Motorola argued that it only recently learned of the theft of trade secrets, which is why the company filed the lawsuit now, even though the alleged thefts occurred more than five years ago.

In its own response, Hytera argued that several statements Motorola made in its original complaint showed Motorola knew or should have known about the alleged theft of trade secrets much sooner than it says it did. The statements Hytera pointed to in Motorola’s original complaint were:
• The technology Motorola says was stolen was publicly disclosed in a patent application listing Hytera as the owner and one of the ex-Motorola employees as an inventor; and
• Hytera was publicly promoting the capabilities of the technology Motorola says was stolen in the United States and around the world; and
• Hytera was openly marketing and selling the accused products in the U.S. and around the world.

“Motorola alleges it did not have any actual knowledge about any misappropriation until recently, and as questionable as that appears, the court must take that allegation at face value for this motion,” Hytera’s response said. “But the complaint alleges facts showing that Motorola should have known the bases for the causes of action for trade secret misappropriation under both Illinois and federal law well before the relevant limitation periods of March 14, 2012, and March 14, 2014, respectively. “

Hytera cited a pair of court cases where the courts determined that a competitor’s marketing and public release of a product provided enough notice that the company should have discovered the misappropriation of trade secrets.

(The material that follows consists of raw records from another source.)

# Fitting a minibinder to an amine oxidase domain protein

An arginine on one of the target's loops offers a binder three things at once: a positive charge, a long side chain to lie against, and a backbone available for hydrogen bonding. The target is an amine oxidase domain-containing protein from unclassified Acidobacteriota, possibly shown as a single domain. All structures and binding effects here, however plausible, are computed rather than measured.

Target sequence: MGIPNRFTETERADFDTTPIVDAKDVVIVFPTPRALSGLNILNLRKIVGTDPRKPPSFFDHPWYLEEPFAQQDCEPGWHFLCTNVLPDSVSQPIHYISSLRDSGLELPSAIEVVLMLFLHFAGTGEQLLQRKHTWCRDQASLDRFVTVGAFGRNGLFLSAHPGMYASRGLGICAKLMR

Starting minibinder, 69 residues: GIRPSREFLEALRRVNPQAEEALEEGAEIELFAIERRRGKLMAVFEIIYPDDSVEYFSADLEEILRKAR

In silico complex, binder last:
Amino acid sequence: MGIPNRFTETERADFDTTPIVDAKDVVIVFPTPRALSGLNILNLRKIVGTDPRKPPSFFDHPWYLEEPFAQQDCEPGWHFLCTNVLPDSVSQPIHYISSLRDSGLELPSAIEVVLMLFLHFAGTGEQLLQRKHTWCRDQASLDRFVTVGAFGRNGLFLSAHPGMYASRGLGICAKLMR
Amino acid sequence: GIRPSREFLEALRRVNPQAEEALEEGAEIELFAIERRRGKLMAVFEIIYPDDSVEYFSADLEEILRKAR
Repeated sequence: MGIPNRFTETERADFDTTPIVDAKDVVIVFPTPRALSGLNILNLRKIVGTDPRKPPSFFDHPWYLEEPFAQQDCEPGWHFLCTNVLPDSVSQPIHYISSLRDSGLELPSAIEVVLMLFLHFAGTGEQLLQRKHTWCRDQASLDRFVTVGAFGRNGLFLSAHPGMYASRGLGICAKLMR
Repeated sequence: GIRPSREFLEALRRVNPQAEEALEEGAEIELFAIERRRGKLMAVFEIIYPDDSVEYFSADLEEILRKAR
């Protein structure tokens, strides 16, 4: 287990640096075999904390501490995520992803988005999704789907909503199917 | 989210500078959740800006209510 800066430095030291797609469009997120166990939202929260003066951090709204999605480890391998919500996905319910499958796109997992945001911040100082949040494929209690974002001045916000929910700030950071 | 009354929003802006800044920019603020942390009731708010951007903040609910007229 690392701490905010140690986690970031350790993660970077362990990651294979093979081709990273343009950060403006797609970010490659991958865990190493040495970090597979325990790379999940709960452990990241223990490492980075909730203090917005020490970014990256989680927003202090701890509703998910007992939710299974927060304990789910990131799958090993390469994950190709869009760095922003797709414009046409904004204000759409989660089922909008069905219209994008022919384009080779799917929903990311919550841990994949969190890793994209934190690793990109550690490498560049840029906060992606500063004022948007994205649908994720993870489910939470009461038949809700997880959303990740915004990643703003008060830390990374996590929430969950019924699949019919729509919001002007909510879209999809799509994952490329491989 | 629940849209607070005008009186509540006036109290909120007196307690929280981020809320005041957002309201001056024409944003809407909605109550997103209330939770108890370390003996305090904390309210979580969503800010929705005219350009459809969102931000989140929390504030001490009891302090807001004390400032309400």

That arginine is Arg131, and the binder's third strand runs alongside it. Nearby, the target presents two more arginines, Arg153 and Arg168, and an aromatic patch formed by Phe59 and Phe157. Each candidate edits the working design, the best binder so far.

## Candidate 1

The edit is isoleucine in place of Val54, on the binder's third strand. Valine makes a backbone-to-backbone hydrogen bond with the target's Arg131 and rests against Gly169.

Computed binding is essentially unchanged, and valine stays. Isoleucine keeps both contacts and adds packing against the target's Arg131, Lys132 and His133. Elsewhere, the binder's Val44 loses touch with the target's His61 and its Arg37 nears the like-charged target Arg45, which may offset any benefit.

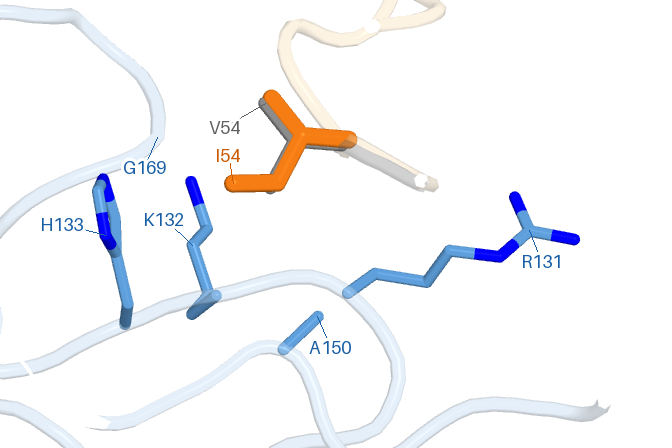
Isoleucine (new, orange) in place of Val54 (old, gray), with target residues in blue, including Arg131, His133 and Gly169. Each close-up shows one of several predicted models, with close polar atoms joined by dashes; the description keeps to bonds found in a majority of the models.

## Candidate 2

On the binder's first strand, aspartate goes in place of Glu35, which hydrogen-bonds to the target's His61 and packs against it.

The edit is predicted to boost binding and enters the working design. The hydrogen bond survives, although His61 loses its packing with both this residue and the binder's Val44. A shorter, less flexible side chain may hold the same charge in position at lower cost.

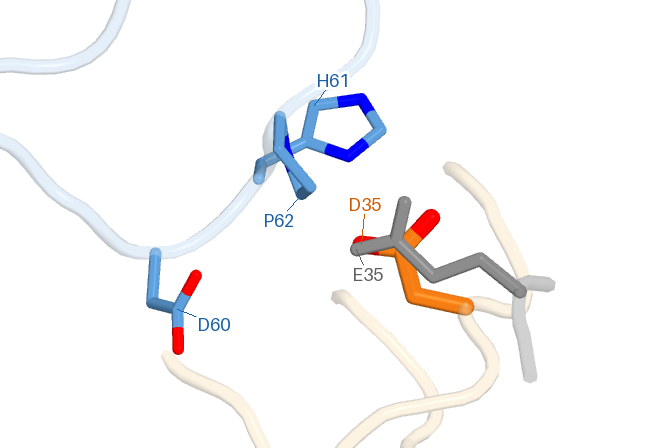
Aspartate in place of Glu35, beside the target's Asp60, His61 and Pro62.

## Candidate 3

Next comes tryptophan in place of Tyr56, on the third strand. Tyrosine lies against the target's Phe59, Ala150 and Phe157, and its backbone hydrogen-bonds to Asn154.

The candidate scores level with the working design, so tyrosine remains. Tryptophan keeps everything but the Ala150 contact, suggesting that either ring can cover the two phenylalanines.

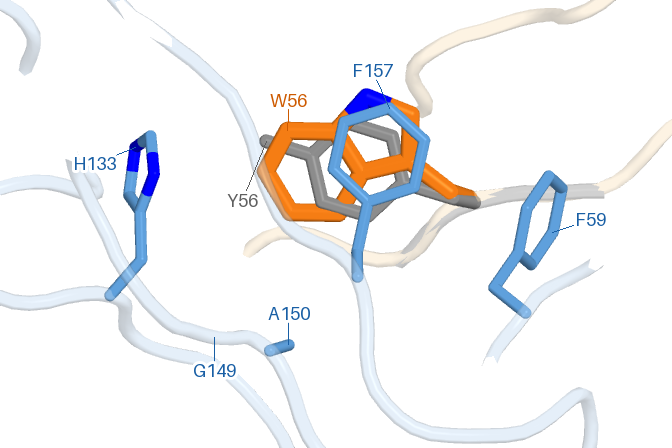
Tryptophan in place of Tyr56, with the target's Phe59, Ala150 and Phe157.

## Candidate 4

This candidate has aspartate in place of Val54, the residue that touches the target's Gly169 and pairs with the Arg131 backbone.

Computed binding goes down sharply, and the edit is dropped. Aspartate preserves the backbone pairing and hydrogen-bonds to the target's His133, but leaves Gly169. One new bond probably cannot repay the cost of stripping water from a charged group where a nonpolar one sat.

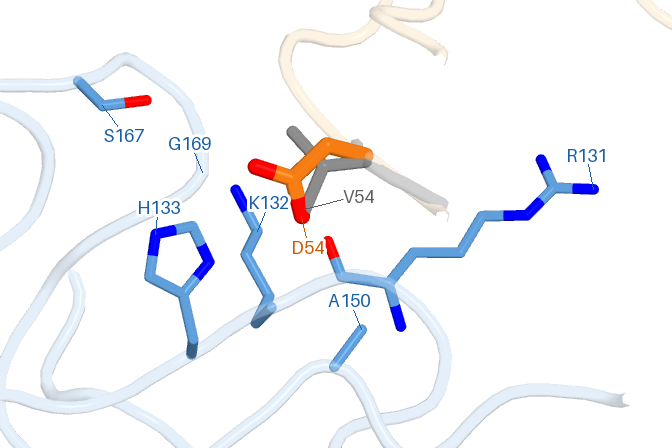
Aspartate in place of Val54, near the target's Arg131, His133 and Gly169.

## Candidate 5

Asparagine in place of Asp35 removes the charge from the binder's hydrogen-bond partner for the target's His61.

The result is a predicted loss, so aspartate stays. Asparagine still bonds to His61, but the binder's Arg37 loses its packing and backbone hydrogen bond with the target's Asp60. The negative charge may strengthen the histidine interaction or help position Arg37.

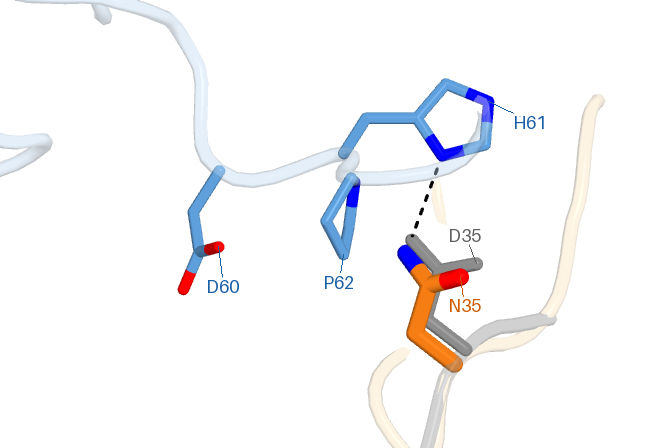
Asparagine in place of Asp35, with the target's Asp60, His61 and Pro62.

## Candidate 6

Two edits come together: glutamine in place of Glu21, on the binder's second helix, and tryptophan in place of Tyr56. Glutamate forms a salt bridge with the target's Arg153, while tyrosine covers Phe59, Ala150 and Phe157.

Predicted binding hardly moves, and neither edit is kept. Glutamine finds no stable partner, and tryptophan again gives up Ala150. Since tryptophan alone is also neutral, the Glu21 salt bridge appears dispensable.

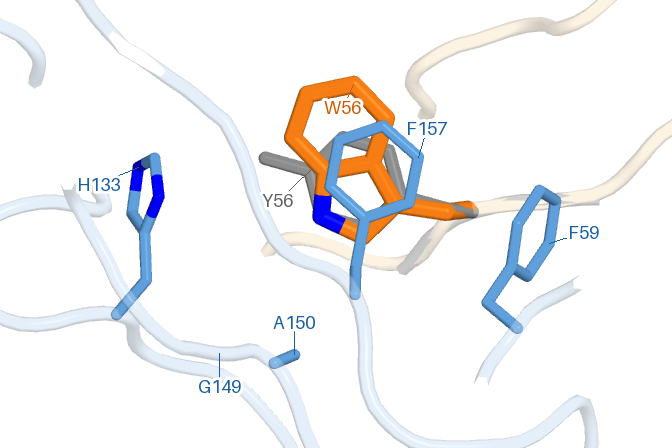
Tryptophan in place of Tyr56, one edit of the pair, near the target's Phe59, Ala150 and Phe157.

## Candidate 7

Hytera also reiterated its original argument that Motorola’s original complaint was too vague and did not give enough details on what trade secrets it alleges were stolen. In its response to the motion to dismiss, Motorola said it had met the legal requirements for identifying the secrets and that providing more information at this point in the case could potentially release sensitive and proprietary information to the public.

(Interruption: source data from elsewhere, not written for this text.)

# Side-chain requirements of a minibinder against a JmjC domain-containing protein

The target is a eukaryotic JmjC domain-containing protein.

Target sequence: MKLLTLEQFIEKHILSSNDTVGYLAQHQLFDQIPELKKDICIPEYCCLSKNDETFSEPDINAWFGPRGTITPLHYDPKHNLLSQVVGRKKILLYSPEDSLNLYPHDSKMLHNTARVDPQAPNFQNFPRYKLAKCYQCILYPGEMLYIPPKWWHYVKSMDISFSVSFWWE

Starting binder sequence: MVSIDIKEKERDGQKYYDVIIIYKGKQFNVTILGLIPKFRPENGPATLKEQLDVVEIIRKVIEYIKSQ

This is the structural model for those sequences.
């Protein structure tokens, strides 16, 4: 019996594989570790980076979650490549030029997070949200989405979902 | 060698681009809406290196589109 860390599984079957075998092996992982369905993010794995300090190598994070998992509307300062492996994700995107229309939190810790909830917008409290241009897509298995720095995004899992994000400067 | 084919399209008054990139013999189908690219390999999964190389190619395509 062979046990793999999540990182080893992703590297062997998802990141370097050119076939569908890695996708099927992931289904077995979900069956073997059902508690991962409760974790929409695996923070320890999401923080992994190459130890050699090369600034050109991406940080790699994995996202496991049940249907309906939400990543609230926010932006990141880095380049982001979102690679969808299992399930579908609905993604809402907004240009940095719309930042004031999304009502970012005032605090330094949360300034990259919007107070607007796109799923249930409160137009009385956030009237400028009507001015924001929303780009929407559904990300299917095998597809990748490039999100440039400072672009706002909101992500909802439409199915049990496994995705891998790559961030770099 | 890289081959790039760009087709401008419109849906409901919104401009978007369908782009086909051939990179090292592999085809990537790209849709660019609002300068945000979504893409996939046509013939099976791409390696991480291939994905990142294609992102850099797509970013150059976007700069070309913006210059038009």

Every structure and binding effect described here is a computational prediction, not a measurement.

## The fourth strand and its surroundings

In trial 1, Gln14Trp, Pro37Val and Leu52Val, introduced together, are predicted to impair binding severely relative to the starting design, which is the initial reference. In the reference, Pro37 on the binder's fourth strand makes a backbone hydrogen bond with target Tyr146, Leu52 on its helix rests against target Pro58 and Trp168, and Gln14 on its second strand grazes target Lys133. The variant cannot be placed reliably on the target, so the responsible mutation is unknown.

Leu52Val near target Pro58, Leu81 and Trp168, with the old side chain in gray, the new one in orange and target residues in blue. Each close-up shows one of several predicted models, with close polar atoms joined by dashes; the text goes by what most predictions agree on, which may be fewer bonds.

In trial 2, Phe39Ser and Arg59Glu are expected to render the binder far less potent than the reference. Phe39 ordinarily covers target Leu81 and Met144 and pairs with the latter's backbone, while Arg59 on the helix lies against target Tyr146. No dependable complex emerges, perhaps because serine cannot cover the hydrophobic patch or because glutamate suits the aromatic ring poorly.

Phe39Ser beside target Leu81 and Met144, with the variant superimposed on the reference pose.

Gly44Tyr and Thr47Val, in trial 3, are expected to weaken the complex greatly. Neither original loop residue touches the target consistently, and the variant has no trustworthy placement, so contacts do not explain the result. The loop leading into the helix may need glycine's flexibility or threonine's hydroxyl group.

Hytera argued that the only details Motorola provided are a list of “general document titles that give no information of the documents or the alleged secrets they might contain.”

“… Hytera is not insisting that Motorola disclose its trade secrets in the public version of the complaint,” the response said. “There are myriad ways to identify the trade secrets without disclosing them. What is important, though, is to provide Hytera enough information to answer the complaint.”

In concluding its response, Hytera acknowledged that dismissal of a case based on statute of limitations grounds is rare and said that the “procedural limitations placed on Hytera for a motion to dismiss do not allow Hytera to provide indisputable evidence” that Motorola knew of the violations prior to the statute of limitations expiring.

Hytera asked Judge Der-Yeghiayan, if he chooses to deny the motion, to grant Hytera a short period of discovery focused specifically on the statutes of limitations so that Hytera can file an early motion for summary judgment. In a summary judgment, a judge makes a decision without a full trial.

“This may well avoid lengthy and unnecessary litigation that will burden the parties and the court,” Hytera’s response said.

With both responses filed, Der-Yeghiayan will now consider the motion. The judge has not said when he will make a decision on the motion.

The trade secrets case is one of six cases that Motorola has filed against Hytera. In addition to that case, Motorola filed a patent infringement case in the U.S. District Court of Northern Illinois. That case is on hold while the U.S. International Trade Commission (ITC) investigates a patent infringement case Motorola filed with it. The ITC case is in the discovery phase, and the judge set a target of November 2018 for completion of that case.

Additionally, Motorola filed patent infringement suits in the German regional courts of Dusseldorf and Mannheim and the Federal Court of Australia.